■ Work request
Each line below needs to be returned exactly. Skip any picture.

■ Exercise data
.....

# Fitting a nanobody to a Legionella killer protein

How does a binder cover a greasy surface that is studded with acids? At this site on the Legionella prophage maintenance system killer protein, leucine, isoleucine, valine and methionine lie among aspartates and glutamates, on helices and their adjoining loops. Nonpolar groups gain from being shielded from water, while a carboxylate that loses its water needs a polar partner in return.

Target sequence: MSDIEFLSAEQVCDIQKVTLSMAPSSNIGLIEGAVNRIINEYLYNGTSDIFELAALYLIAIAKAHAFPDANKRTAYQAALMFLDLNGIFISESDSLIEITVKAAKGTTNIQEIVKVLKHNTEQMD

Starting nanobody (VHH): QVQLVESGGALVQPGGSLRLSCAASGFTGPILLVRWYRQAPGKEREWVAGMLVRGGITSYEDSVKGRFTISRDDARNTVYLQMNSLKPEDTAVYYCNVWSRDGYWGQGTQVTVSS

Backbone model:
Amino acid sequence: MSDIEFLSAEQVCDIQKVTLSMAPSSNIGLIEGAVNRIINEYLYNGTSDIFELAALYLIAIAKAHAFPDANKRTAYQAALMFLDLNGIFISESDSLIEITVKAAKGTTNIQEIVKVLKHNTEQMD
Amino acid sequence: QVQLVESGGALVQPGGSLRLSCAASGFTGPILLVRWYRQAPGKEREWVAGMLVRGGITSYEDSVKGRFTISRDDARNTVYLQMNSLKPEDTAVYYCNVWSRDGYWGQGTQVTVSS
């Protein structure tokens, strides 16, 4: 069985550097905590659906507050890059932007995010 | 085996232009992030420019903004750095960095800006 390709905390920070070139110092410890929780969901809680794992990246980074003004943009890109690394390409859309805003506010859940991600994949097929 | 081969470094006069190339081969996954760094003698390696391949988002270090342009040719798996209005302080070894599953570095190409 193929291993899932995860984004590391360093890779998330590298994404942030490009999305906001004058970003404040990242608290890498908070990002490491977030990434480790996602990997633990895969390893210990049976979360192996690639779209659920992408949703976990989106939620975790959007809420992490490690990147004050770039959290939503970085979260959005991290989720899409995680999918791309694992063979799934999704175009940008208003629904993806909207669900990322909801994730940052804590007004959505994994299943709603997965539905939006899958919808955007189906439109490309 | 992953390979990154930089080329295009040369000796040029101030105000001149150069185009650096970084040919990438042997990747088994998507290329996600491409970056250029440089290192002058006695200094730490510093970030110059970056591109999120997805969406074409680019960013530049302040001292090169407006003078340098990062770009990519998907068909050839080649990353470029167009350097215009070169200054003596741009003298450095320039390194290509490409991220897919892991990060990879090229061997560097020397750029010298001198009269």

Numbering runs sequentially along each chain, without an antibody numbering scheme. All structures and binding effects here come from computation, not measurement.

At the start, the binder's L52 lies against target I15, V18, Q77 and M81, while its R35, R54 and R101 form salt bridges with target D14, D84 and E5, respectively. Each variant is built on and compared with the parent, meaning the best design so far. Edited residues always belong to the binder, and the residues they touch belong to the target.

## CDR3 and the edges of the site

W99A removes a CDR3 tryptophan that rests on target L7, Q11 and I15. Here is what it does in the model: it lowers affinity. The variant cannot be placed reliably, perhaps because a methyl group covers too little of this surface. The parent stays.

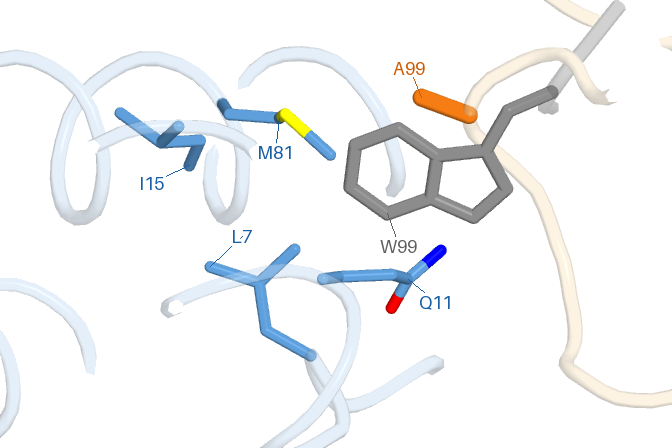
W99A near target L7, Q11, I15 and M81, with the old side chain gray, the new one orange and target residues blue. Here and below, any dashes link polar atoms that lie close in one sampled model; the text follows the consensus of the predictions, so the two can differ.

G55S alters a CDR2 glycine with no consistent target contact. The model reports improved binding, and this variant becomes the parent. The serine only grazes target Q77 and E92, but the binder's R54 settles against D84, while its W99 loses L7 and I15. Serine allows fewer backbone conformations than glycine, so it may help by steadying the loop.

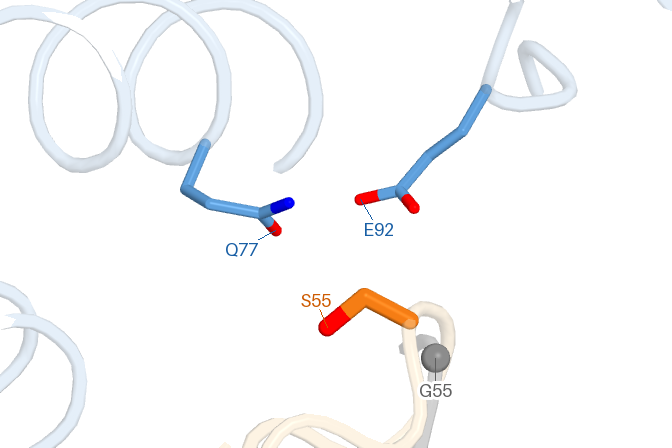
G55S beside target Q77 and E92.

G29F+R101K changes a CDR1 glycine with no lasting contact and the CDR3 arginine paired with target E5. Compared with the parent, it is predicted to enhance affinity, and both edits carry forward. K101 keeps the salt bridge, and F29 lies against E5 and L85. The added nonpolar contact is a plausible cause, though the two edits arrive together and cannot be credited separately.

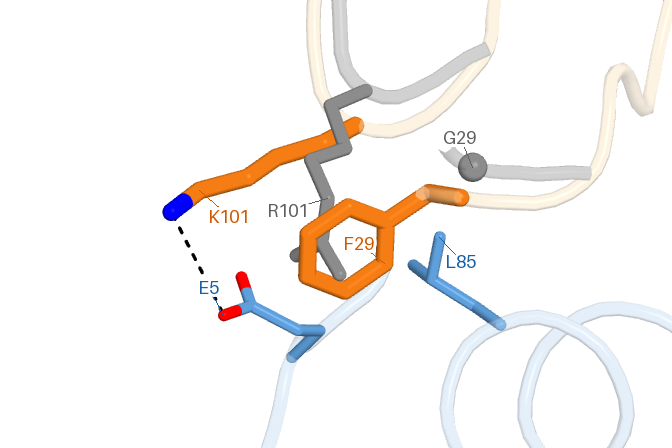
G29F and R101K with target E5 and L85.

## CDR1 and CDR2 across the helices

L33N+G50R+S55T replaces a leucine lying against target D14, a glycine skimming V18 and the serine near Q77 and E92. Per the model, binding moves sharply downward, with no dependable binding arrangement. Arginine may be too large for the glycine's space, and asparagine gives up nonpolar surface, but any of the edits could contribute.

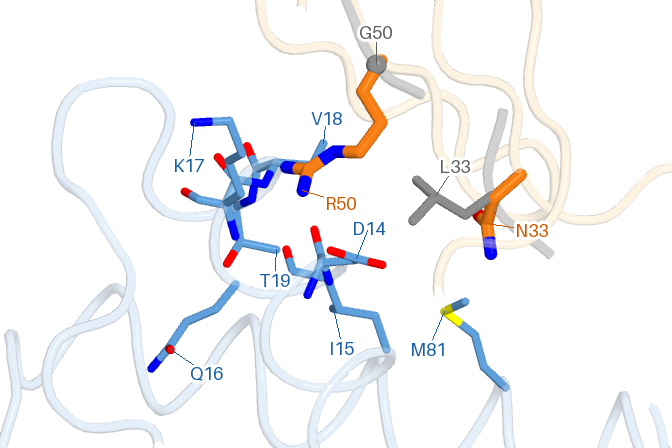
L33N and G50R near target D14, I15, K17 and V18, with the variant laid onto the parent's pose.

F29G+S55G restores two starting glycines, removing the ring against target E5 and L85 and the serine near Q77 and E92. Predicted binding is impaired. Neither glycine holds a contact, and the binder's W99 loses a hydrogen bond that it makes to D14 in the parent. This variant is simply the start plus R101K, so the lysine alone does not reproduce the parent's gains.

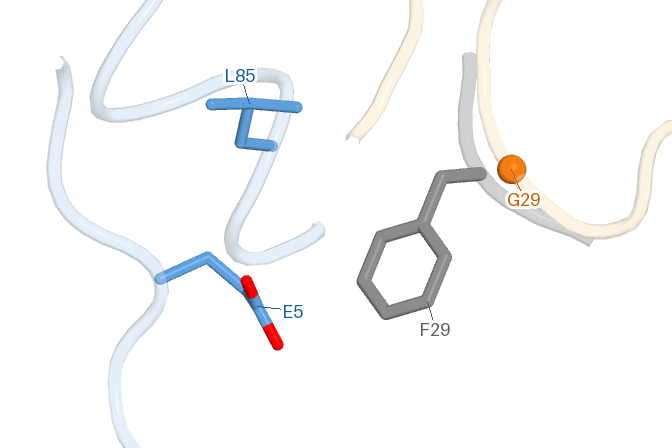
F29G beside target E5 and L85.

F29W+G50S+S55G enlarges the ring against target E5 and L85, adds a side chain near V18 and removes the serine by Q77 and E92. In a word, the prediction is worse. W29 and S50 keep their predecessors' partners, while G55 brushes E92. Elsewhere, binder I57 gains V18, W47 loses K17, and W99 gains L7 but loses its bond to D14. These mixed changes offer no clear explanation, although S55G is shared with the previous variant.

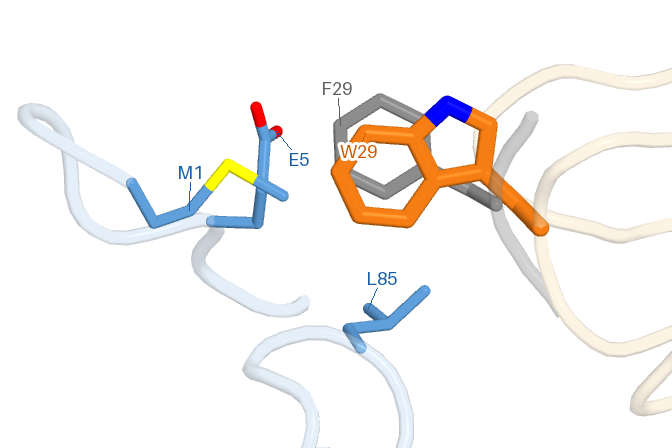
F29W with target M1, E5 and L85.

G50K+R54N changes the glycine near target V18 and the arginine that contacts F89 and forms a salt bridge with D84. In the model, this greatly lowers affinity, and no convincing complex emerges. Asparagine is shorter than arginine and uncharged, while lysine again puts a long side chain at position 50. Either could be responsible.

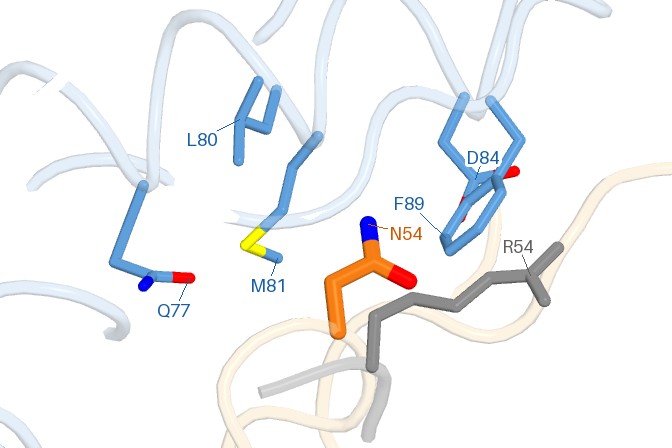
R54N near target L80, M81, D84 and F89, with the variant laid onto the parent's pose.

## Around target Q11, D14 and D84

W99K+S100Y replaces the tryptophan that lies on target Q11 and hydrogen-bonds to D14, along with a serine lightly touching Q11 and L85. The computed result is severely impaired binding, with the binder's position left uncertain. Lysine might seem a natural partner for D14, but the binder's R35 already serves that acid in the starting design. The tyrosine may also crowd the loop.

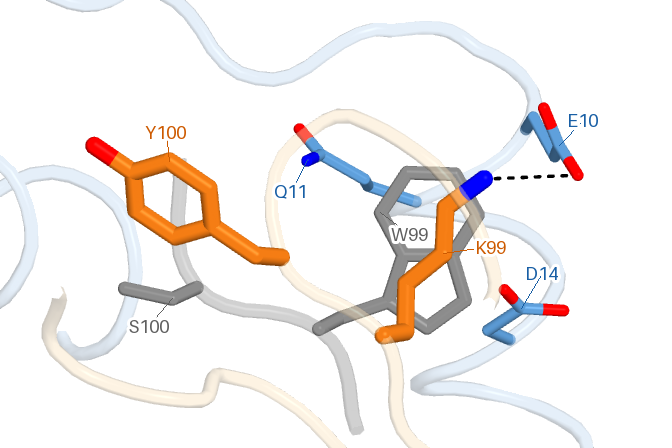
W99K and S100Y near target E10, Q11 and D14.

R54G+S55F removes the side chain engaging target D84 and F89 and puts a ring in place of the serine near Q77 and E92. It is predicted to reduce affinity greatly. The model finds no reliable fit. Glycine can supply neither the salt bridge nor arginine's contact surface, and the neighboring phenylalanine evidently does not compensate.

.....

■ Result of this task
# Fitting a nanobody to a Legionella killer protein

How does a binder cover a greasy surface that is studded with acids? At this site on the Legionella prophage maintenance system killer protein, leucine, isoleucine, valine and methionine lie among aspartates and glutamates, on helices and their adjoining loops. Nonpolar groups gain from being shielded from water, while a carboxylate that loses its water needs a polar partner in return.

Target sequence: MSDIEFLSAEQVCDIQKVTLSMAPSSNIGLIEGAVNRIINEYLYNGTSDIFELAALYLIAIAKAHAFPDANKRTAYQAALMFLDLNGIFISESDSLIEITVKAAKGTTNIQEIVKVLKHNTEQMD

Starting nanobody (VHH): QVQLVESGGALVQPGGSLRLSCAASGFTGPILLVRWYRQAPGKEREWVAGMLVRGGITSYEDSVKGRFTISRDDARNTVYLQMNSLKPEDTAVYYCNVWSRDGYWGQGTQVTVSS

Backbone model:
Amino acid sequence: MSDIEFLSAEQVCDIQKVTLSMAPSSNIGLIEGAVNRIINEYLYNGTSDIFELAALYLIAIAKAHAFPDANKRTAYQAALMFLDLNGIFISESDSLIEITVKAAKGTTNIQEIVKVLKHNTEQMD
Amino acid sequence: QVQLVESGGALVQPGGSLRLSCAASGFTGPILLVRWYRQAPGKEREWVAGMLVRGGITSYEDSVKGRFTISRDDARNTVYLQMNSLKPEDTAVYYCNVWSRDGYWGQGTQVTVSS
């Protein structure tokens, strides 16, 4: 069985550097905590659906507050890059932007995010 | 085996232009992030420019903004750095960095800006 390709905390920070070139110092410890929780969901809680794992990246980074003004943009890109690394390409859309805003506010859940991600994949097929 | 081969470094006069190339081969996954760094003698390696391949988002270090342009040719798996209005302080070894599953570095190409 193929291993899932995860984004590391360093890779998330590298994404942030490009999305906001004058970003404040990242608290890498908070990002490491977030990434480790996602990997633990895969390893210990049976979360192996690639779209659920992408949703976990989106939620975790959007809420992490490690990147004050770039959290939503970085979260959005991290989720899409995680999918791309694992063979799934999704175009940008208003629904993806909207669900990322909801994730940052804590007004959505994994299943709603997965539905939006899958919808955007189906439109490309 | 992953390979990154930089080329295009040369000796040029101030105000001149150069185009650096970084040919990438042997990747088994998507290329996600491409970056250029440089290192002058006695200094730490510093970030110059970056591109999120997805969406074409680019960013530049302040001292090169407006003078340098990062770009990519998907068909050839080649990353470029167009350097215009070169200054003596741009003298450095320039390194290509490409991220897919892991990060990879090229061997560097020397750029010298001198009269």

Numbering runs sequentially along each chain, without an antibody numbering scheme. All structures and binding effects here come from computation, not measurement.

At the start, the binder's L52 lies against target I15, V18, Q77 and M81, while its R35, R54 and R101 form salt bridges with target D14, D84 and E5, respectively. Each variant is built on and compared with the parent, meaning the best design so far. Edited residues always belong to the binder, and the residues they touch belong to the target.

## CDR3 and the edges of the site

W99A removes a CDR3 tryptophan that rests on target L7, Q11 and I15. Here is what it does in the model: it lowers affinity. The variant cannot be placed reliably, perhaps because a methyl group covers too little of this surface. The parent stays.

W99A near target L7, Q11, I15 and M81, with the old side chain gray, the new one orange and target residues blue. Here and below, any dashes link polar atoms that lie close in one sampled model; the text follows the consensus of the predictions, so the two can differ.

G55S alters a CDR2 glycine with no consistent target contact. The model reports improved binding, and this variant becomes the parent. The serine only grazes target Q77 and E92, but the binder's R54 settles against D84, while its W99 loses L7 and I15. Serine allows fewer backbone conformations than glycine, so it may help by steadying the loop.

G55S beside target Q77 and E92.

G29F+R101K changes a CDR1 glycine with no lasting contact and the CDR3 arginine paired with target E5. Compared with the parent, it is predicted to enhance affinity, and both edits carry forward. K101 keeps the salt bridge, and F29 lies against E5 and L85. The added nonpolar contact is a plausible cause, though the two edits arrive together and cannot be credited separately.

G29F and R101K with target E5 and L85.

## CDR1 and CDR2 across the helices

L33N+G50R+S55T replaces a leucine lying against target D14, a glycine skimming V18 and the serine near Q77 and E92. Per the model, binding moves sharply downward, with no dependable binding arrangement. Arginine may be too large for the glycine's space, and asparagine gives up nonpolar surface, but any of the edits could contribute.

L33N and G50R near target D14, I15, K17 and V18, with the variant laid onto the parent's pose.

F29G+S55G restores two starting glycines, removing the ring against target E5 and L85 and the serine near Q77 and E92. Predicted binding is impaired. Neither glycine holds a contact, and the binder's W99 loses a hydrogen bond that it makes to D14 in the parent. This variant is simply the start plus R101K, so the lysine alone does not reproduce the parent's gains.

F29G beside target E5 and L85.

F29W+G50S+S55G enlarges the ring against target E5 and L85, adds a side chain near V18 and removes the serine by Q77 and E92. In a word, the prediction is worse. W29 and S50 keep their predecessors' partners, while G55 brushes E92. Elsewhere, binder I57 gains V18, W47 loses K17, and W99 gains L7 but loses its bond to D14. These mixed changes offer no clear explanation, although S55G is shared with the previous variant.

F29W with target M1, E5 and L85.

G50K+R54N changes the glycine near target V18 and the arginine that contacts F89 and forms a salt bridge with D84. In the model, this greatly lowers affinity, and no convincing complex emerges. Asparagine is shorter than arginine and uncharged, while lysine again puts a long side chain at position 50. Either could be responsible.

R54N near target L80, M81, D84 and F89, with the variant laid onto the parent's pose.

## Around target Q11, D14 and D84

W99K+S100Y replaces the tryptophan that lies on target Q11 and hydrogen-bonds to D14, along with a serine lightly touching Q11 and L85. The computed result is severely impaired binding, with the binder's position left uncertain. Lysine might seem a natural partner for D14, but the binder's R35 already serves that acid in the starting design. The tyrosine may also crowd the loop.

W99K and S100Y near target E10, Q11 and D14.

R54G+S55F removes the side chain engaging target D84 and F89 and puts a ring in place of the serine near Q77 and E92. It is predicted to reduce affinity greatly. The model finds no reliable fit. Glycine can supply neither the salt bridge nor arginine's contact surface, and the neighboring phenylalanine evidently does not compensate.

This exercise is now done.